Quais são as principais queixas dos profissionais da Educação em seu estado?
Amanda Gurgel – As nossas queixas não são diferentes das constatadas nos outros estados da federação: as nossas escolas estão sucateadas, a merenda oferecida aos alunos é de baixa qualidade, as salas de aula estão super lotadas e não temos condições dignas de trabalho, pois contamos apenas com quadro e giz para desenvolvermos nossas atividades. Mesmo as escolas que contam com os laboratórios de informática – que saem muito bem nas propagandas do governo, já que as máquinas são bonitas – não podem usufruir plenamente dele como ferramenta pedagógica, já que os computadores chegam às escolas em número insuficiente, e a internet oferecida às redes tanto municipais quanto estaduais é insuficiente para ser distribuída entre os terminais. Como se esses problemas não bastassem, nossa jornada de trabalho é extenuante e os nossos salários são insuficientes para garantir o sustento digno de uma família.

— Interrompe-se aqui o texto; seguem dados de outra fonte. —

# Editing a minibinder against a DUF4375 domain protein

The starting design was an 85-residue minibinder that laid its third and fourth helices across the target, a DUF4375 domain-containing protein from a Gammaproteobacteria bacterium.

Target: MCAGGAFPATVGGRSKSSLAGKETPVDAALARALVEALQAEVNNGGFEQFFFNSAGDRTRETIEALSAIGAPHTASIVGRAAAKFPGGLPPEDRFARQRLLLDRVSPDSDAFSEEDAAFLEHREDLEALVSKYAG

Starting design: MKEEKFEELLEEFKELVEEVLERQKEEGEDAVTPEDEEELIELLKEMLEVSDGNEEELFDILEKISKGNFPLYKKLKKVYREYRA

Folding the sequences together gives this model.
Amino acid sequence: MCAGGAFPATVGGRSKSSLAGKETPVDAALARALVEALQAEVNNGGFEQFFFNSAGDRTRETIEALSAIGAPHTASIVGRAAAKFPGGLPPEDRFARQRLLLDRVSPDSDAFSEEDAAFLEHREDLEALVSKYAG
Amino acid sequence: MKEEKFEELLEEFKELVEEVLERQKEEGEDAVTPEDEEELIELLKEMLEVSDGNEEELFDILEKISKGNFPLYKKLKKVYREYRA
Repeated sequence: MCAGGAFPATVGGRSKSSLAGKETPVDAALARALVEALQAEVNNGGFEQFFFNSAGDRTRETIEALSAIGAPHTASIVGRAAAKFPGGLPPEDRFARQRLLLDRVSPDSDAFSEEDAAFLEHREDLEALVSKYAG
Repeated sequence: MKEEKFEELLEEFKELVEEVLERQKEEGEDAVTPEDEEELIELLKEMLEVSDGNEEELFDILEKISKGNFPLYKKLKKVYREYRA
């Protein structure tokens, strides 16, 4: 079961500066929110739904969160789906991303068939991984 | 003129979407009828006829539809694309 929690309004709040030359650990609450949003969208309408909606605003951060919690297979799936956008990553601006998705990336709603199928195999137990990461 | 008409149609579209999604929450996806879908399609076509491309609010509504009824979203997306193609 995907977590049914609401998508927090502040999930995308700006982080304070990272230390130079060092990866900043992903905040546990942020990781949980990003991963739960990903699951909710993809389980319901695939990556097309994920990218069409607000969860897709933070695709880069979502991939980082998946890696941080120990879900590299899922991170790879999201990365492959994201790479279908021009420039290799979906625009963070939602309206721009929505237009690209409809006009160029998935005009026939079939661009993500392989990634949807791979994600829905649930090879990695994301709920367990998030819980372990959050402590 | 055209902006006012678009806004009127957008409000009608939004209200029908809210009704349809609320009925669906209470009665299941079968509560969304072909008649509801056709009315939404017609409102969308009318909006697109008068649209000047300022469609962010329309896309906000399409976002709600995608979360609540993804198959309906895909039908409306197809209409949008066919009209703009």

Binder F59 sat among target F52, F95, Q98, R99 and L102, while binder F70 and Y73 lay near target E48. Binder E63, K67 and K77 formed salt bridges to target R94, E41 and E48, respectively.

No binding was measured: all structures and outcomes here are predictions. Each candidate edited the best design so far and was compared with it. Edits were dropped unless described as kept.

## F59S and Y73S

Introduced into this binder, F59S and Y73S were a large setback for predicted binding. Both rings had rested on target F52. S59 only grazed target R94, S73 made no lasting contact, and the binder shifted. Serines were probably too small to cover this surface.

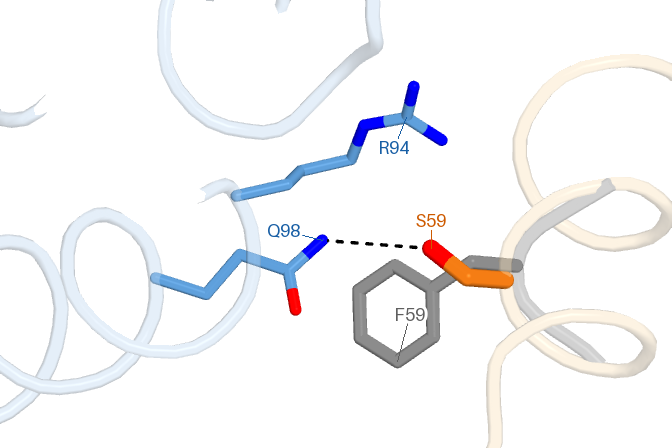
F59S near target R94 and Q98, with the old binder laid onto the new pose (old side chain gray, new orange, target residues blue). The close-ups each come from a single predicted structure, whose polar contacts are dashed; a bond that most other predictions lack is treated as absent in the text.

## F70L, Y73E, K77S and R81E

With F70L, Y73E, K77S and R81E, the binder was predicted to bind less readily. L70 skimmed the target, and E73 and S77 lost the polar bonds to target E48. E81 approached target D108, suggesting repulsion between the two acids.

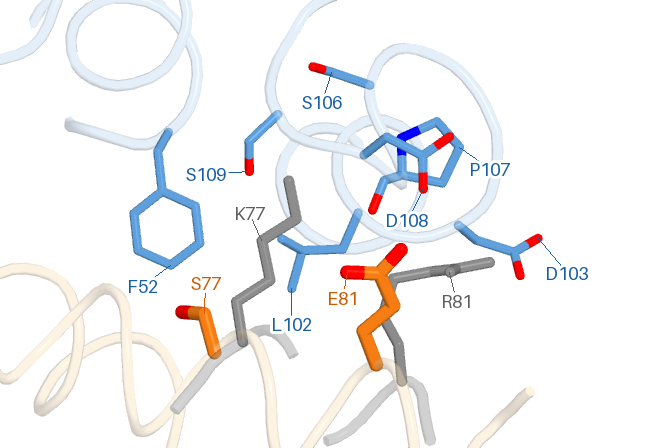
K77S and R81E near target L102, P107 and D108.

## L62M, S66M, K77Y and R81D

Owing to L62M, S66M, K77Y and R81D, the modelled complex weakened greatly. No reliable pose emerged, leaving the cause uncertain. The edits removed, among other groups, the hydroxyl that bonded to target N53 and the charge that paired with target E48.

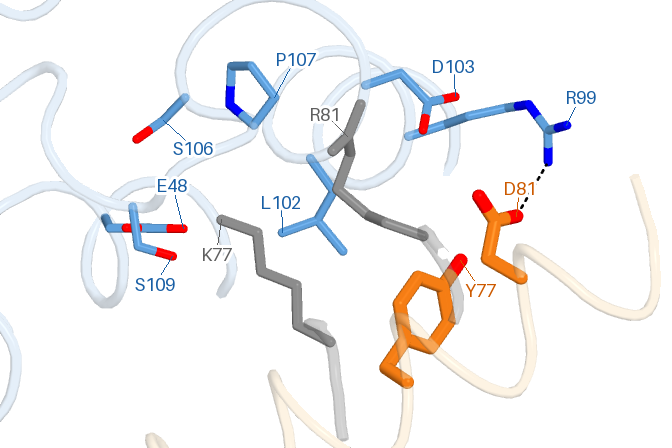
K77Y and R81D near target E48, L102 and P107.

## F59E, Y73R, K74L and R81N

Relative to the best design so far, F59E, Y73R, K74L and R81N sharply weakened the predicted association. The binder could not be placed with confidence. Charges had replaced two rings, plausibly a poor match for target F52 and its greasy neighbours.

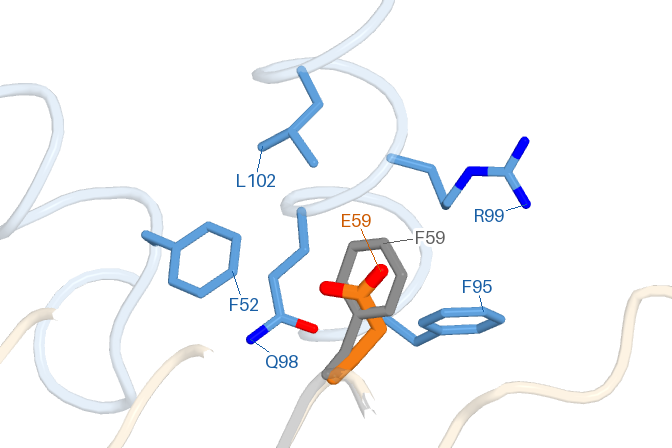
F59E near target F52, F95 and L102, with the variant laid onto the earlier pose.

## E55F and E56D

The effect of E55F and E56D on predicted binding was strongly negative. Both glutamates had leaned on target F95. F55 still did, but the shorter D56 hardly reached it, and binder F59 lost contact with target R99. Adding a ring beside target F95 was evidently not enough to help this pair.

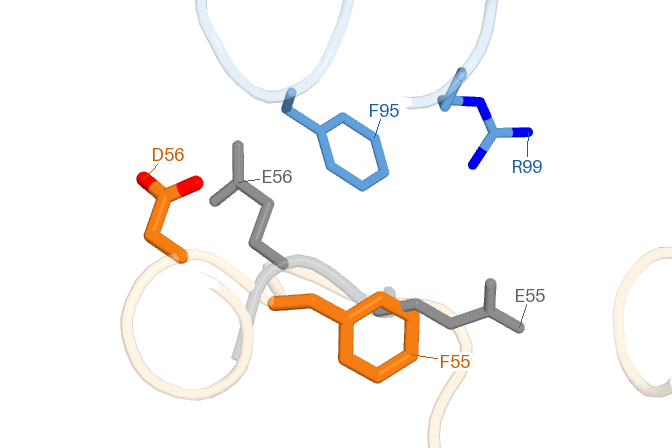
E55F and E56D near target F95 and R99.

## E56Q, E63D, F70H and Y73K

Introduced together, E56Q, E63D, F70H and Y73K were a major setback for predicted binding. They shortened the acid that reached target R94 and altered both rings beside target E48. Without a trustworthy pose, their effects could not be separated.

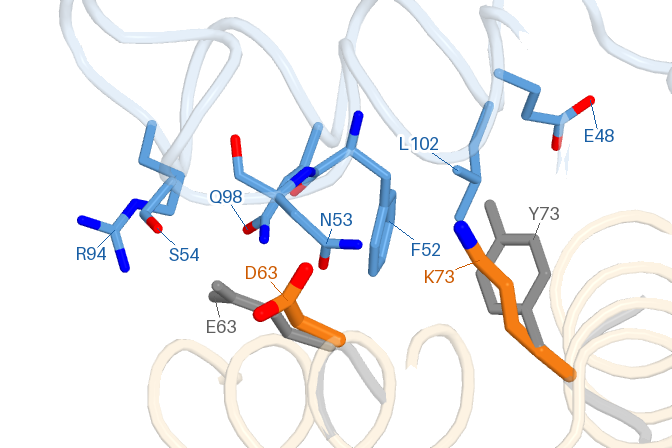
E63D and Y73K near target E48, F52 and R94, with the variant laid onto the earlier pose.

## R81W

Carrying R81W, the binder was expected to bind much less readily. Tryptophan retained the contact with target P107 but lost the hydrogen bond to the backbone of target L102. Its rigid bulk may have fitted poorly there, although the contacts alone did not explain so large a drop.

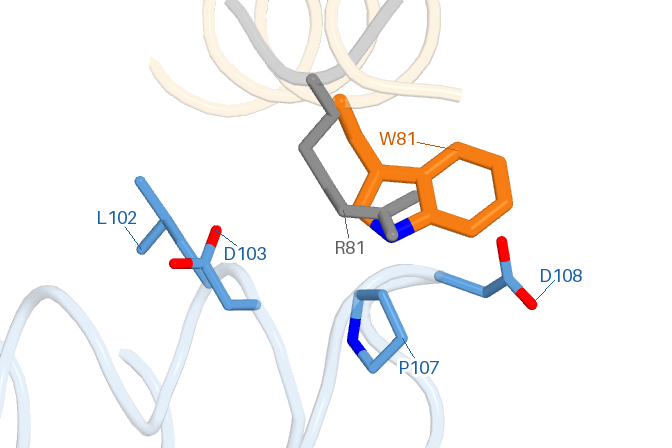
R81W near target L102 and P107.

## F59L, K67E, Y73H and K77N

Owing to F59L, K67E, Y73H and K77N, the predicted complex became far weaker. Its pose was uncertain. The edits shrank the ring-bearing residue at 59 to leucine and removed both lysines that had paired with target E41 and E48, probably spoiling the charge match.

Depois das denúncias que você fez, do vídeo que foi parar na internet, das entrevistas em programas nacionais famosos, houve algum sinal do governo estadual para atendimento das reivindicações da categoria?
Amanda Gurgel – Não. A única proposta apresentada pelo governo Rosalba Ciarlini (DEM), após 30 dias de greve, foi a de implementação da lei do piso nacional como percentual do reajuste parcelado em quatro vezes e a partir de setembro. Fomos obrigados a continuar em greve, mesmo porque se voltássemos ao trabalho depois de uma proposta vergonhosa dessas, o péssimo exemplo de Rosalba poderia ser seguido por outros governadores nos estados em que a categoria também está organizada e em greve.
E depois dessas denúncias, o que mudou na sua vida?
Amanda Gurgel – Do ponto de vista estrutural, a minha vida não mudou nada, pois continuo recebendo meu mísero salário e trabalhando do mesmo jeito. A rotina é que está temporariamente alterada, pois tenho recebido convites para palestras, debates e assembleias da categoria em todo o Brasil e tenho me esforçado para conciliar essas atividades com as outras relacionadas à greve do meu estado e ao meu trabalho em Natal. A rotina está apertada, mas é muito bom perceber o apoio que recebo dos meus colegas em Natal e em todo o Brasil e que a cada dia o movimento em defesa da educação pública e dos 10% do PIB já ganha força em todo o Brasil.